Deux jours au Festival Chorus des Hauts-de-Seine 2019

09 avril 2019 | PAR Pierre-Lou Quillard

Sur l’île Seguin, le weekend dernier, pas de chèvres mais des décibels ! La Seine Musicale de Boulogne-Billancourt accueillait du 3 au 7 avril la 31e édition du Festival Chorus 2019 des Hauts-de-Seine, premier événement incontournable de la saison des festivals. Nous y sommes allés ce weekend pour rencontrer les artistes, les publics et pour en capter l’atmosphère. Reportage.

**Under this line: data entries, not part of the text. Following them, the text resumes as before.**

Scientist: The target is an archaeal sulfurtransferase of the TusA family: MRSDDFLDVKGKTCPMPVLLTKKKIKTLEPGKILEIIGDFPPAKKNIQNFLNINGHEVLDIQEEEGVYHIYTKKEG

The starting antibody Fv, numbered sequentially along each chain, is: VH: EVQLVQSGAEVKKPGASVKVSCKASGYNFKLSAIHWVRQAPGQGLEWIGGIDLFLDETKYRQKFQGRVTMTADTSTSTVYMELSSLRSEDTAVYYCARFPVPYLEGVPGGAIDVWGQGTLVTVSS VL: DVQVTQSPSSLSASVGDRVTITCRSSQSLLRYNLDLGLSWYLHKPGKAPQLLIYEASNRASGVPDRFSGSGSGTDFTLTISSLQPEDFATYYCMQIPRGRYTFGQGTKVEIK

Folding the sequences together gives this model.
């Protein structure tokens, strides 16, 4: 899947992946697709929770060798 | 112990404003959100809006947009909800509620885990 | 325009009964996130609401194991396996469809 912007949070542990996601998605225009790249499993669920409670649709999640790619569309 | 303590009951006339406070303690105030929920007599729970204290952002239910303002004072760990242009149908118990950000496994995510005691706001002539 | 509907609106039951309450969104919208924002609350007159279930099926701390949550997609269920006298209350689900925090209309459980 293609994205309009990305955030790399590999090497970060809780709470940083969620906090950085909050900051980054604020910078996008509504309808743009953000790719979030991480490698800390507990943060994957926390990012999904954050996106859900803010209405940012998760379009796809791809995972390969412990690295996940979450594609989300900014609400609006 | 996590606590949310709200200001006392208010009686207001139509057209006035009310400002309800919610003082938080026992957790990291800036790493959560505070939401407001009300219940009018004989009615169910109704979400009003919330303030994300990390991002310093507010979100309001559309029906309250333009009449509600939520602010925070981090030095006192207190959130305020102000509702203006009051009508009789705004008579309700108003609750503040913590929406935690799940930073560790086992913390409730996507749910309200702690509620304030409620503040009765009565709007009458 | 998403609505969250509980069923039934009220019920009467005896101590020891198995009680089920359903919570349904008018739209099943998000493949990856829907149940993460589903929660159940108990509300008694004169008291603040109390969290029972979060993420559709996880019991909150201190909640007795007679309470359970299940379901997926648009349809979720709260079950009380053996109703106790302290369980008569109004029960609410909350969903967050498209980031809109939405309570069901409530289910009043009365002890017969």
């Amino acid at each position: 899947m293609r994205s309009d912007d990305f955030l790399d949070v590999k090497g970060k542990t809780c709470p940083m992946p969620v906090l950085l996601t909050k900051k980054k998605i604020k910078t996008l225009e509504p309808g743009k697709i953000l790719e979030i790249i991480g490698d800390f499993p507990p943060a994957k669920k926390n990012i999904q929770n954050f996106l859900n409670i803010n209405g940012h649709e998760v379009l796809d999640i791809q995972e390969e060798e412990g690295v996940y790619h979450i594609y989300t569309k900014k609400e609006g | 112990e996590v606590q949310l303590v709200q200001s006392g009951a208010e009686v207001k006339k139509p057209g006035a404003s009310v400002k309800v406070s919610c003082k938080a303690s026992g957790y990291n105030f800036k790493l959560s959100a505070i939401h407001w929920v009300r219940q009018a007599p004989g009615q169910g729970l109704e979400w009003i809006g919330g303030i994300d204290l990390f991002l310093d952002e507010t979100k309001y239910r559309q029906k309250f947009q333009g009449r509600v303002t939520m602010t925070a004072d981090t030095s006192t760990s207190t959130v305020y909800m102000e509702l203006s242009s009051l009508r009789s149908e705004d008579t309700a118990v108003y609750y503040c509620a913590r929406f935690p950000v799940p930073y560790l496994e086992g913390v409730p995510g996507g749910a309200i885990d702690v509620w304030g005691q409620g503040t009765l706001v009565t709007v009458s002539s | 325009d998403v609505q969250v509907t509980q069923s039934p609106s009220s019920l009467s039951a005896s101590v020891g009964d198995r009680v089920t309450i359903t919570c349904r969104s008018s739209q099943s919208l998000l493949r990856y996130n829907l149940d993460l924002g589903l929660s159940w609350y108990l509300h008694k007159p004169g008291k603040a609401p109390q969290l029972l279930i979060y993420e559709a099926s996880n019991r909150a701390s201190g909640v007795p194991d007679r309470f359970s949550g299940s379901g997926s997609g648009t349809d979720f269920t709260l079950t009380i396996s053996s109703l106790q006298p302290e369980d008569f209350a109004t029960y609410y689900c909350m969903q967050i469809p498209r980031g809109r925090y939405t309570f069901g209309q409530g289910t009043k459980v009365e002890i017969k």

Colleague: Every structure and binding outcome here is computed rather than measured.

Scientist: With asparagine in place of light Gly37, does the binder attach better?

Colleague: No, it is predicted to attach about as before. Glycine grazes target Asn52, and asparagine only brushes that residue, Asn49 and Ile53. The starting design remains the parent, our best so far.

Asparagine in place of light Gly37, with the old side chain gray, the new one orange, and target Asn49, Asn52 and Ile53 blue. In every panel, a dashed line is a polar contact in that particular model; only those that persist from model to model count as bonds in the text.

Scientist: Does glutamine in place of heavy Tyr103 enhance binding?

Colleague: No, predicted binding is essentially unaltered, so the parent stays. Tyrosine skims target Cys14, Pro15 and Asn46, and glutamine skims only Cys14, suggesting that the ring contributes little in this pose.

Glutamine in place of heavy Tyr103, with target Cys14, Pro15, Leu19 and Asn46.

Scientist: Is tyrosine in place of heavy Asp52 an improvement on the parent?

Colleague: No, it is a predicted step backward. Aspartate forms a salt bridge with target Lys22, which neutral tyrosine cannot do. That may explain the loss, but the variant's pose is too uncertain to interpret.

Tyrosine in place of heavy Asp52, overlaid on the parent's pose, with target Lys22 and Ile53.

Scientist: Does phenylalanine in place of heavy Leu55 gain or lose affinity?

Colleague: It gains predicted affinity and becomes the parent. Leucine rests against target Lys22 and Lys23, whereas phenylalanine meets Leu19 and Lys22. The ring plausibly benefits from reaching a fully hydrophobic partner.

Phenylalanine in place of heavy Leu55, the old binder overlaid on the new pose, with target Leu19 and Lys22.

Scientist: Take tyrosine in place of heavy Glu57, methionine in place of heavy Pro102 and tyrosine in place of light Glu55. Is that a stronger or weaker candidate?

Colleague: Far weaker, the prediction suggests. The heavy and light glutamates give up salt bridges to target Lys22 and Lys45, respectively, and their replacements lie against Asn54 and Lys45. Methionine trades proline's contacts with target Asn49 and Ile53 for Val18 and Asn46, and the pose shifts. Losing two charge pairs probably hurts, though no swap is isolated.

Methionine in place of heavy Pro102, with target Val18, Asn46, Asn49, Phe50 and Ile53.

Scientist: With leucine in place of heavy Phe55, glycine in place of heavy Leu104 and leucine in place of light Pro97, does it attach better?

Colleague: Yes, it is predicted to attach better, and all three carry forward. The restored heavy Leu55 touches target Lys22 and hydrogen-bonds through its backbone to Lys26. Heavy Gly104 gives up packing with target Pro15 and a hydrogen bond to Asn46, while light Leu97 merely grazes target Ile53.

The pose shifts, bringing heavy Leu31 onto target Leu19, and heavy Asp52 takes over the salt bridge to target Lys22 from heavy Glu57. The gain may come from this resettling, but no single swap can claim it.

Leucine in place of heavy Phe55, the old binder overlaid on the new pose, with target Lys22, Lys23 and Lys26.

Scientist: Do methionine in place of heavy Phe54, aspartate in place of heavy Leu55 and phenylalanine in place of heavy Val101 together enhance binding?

C’est dans l’immensité de ce vaisseau encore flambant neuf qu’est la Seine Musicale, inaugurée en avril 2017, que se tenait pour la deuxième année consécutive le Festival Chorus, anciennement localisé à la Défense. Pour cette 31ème édition, pas moins de six scènes, réparties sur l’ensemble de cet espace dédié à la musique, permettaient aux artistes de se produire. Choix de programmation, les trois journées du weekend présentaient chacune des thématiques et genres musicaux différents. Le samedi était principalement réservé à la scène pop-rock ; à la scène hip-hop/rap pour le dimanche. Mais c’est d’abord une soirée techno-electro qui ouvrait les festivités, ce vendredi 5 avril, avec une foule de DJ sets de la scène française et internationale, faisant techniquement de La Seine Musicale, la plus grande boîte de nuit de la région parisienne pour quelques heures. Rythmes endiablés, saccadés, samples syncopés et effets stroboscopiques étaient bien au rendez-vous.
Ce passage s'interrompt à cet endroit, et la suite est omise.